Riassumendo, per dare impulso alla decarbonizzazione del settore dell’aviazione civile:

  • i costi vanno ridotti;
  • bisogna lavorare sulla filiera di approvvigionamento qualunque essa sia;
  • incrementare il TRL - technology readiness level -,  ovvero il livello di maturità di una tecnologia, che nel caso dei combustibili si chiama FRL (fuel readiness level);
  • sviluppare le filiere che ancora devono maturare e portarle a scala commerciale;
  • certificare le filiere che ancora non sono certificate; 
  • creare infrastrutture di stoccaggio e distribuzione presso gli aeroporti, ma anche infrastrutture che colleghino produzione, distribuzione e utilizzo;
  • combinare e coordinare il sistema regolatorio internazionale con quello europeo: azione per nulla banale e scontata.
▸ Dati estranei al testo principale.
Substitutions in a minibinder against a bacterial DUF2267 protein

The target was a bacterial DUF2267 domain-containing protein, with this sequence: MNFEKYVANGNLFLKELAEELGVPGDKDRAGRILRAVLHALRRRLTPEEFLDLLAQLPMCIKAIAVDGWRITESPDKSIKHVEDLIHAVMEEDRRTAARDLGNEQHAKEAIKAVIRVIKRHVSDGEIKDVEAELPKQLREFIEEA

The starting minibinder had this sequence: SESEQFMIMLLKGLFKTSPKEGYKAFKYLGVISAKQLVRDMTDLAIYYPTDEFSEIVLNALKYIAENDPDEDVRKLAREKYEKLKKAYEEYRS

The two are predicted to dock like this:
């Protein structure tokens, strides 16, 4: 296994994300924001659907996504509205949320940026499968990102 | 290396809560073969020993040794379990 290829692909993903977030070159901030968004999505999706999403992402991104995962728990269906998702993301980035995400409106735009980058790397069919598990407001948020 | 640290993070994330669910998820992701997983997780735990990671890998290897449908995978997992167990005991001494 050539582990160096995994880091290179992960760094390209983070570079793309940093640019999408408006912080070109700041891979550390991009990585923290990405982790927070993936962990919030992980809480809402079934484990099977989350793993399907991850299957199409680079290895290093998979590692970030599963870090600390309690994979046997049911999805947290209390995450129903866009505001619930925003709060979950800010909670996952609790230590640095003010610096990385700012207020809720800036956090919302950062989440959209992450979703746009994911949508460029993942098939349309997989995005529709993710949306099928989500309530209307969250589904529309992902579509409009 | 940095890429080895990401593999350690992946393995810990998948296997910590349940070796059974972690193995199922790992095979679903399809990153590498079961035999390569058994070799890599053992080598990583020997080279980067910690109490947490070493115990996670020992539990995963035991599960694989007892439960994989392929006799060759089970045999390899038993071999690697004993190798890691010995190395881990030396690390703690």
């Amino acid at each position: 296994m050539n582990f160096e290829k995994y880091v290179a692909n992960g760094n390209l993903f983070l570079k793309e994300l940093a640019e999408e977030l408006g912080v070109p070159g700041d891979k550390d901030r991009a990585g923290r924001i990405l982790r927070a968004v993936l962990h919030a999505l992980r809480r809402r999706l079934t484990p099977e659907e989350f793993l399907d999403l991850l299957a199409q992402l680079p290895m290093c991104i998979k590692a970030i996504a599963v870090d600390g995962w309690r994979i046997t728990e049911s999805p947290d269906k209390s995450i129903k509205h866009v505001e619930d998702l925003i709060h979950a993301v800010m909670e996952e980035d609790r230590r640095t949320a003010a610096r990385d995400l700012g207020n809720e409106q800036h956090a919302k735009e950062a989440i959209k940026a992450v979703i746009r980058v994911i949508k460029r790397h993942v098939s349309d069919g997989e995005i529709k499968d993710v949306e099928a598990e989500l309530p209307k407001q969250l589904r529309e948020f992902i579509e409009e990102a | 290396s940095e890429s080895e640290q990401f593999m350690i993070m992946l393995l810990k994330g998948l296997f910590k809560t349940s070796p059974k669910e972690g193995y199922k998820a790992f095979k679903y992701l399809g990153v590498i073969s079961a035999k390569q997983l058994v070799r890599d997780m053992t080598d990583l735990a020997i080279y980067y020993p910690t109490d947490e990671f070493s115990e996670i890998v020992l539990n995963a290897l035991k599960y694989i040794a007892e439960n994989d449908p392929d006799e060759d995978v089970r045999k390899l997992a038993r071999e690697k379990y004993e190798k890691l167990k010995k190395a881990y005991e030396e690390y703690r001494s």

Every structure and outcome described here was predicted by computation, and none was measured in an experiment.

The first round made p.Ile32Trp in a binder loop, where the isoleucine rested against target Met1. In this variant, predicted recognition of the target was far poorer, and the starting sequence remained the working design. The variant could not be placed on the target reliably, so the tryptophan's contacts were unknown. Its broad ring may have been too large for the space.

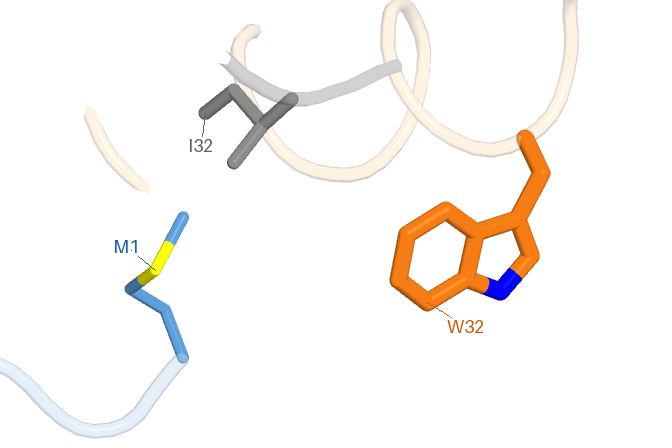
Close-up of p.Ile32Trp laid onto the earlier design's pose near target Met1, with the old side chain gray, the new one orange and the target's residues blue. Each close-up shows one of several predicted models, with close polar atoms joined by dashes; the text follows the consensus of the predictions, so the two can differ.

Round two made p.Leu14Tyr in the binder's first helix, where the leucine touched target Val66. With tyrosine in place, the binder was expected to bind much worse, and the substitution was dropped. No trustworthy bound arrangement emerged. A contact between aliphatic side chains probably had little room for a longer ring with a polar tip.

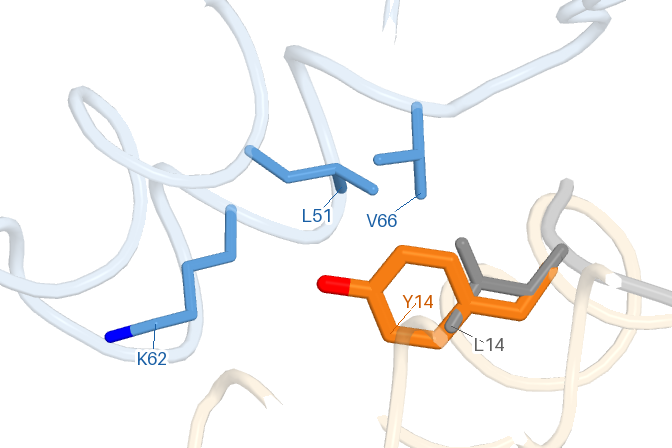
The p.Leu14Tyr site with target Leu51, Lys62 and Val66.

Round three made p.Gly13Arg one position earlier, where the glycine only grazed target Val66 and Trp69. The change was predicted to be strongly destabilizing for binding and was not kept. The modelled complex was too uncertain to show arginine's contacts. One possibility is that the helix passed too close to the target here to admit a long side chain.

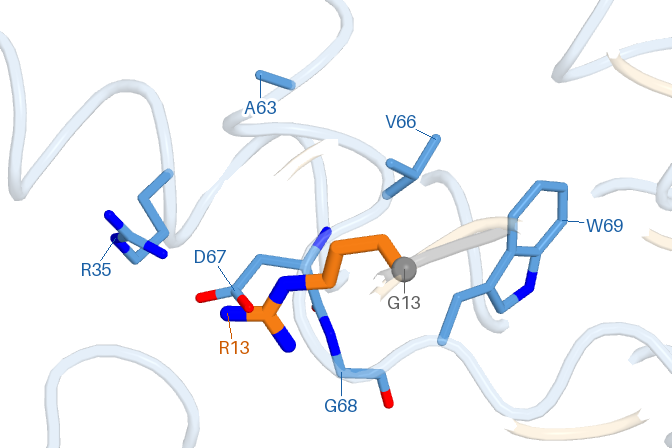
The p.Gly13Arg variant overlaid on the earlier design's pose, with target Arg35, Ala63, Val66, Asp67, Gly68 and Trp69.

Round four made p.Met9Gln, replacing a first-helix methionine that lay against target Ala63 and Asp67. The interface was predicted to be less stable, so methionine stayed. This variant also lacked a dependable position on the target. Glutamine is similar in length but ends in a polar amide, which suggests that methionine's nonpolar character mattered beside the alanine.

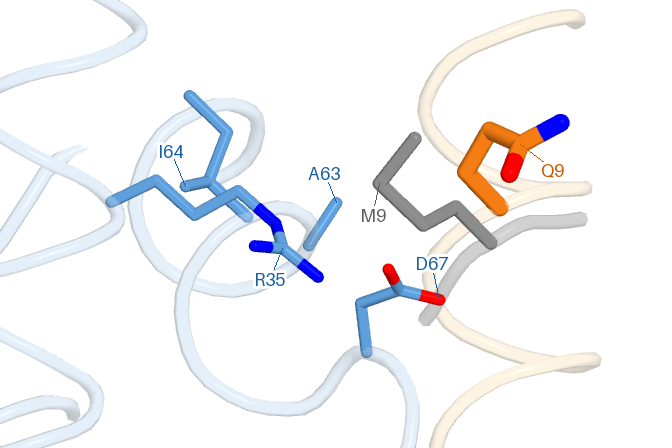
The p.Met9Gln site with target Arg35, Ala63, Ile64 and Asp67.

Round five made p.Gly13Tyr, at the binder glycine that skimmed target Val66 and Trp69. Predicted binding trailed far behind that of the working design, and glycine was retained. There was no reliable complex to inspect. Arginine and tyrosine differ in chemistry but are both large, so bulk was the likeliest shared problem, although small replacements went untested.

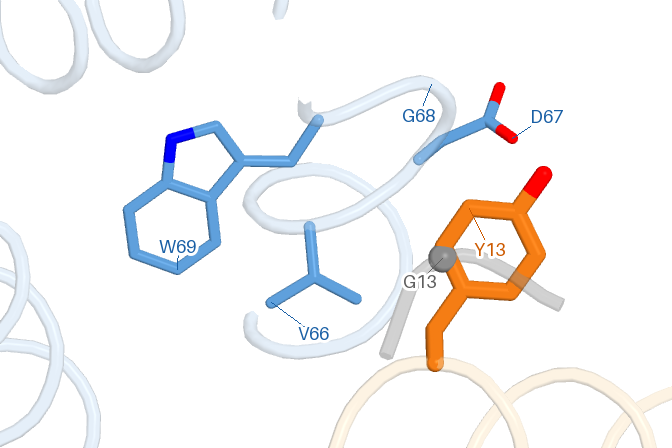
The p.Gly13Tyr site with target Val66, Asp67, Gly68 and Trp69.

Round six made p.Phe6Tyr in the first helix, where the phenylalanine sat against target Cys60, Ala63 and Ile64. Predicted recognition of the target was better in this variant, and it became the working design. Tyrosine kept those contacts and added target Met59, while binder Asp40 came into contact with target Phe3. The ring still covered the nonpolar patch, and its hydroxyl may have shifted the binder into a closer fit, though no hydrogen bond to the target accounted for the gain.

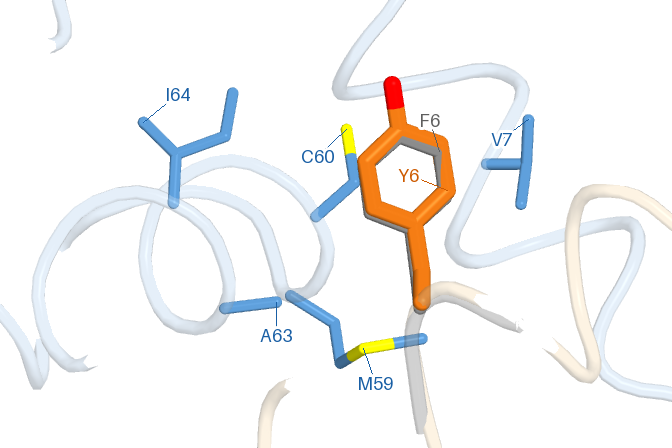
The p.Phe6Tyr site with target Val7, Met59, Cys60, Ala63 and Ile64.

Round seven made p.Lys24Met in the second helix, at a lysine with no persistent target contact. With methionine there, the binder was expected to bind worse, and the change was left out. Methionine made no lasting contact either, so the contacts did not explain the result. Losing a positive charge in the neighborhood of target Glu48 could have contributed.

Serve quindi un impegno massimo per puntare alla decarbonizzazione di tutti i segmenti del trasporto, sia per la parte stradale dove l’apporto della trazione elettrica e degli e-fuel potrebbe essere maggiore, che in quello marittimo e dell’aviazione, che essendo settori hard to abate, sono più difficili da elettrificare.

In Italia, l’interesse verso i combustibili sostenibili è vivo come si evince dalle affermazioni contenute nel nuovo PNIEC, che di fatto, per il caso specifico dell’aviazione, non fa altro che recepire il piano di decarbonizzazione già avanzato dagli aeroporti, come quello degli aeroporti di Roma. È importante però, che negli obiettivi del PNRR l’aviazione venga adeguatamente considerata, mentre attualmente non lo è, perché è un settore che necessita di infrastrutture e investimenti. Un settore trainante dell’economia che richiede una transizione impegnativa, ma possibile, basta che la si determini nei modi e nei tempi giusti.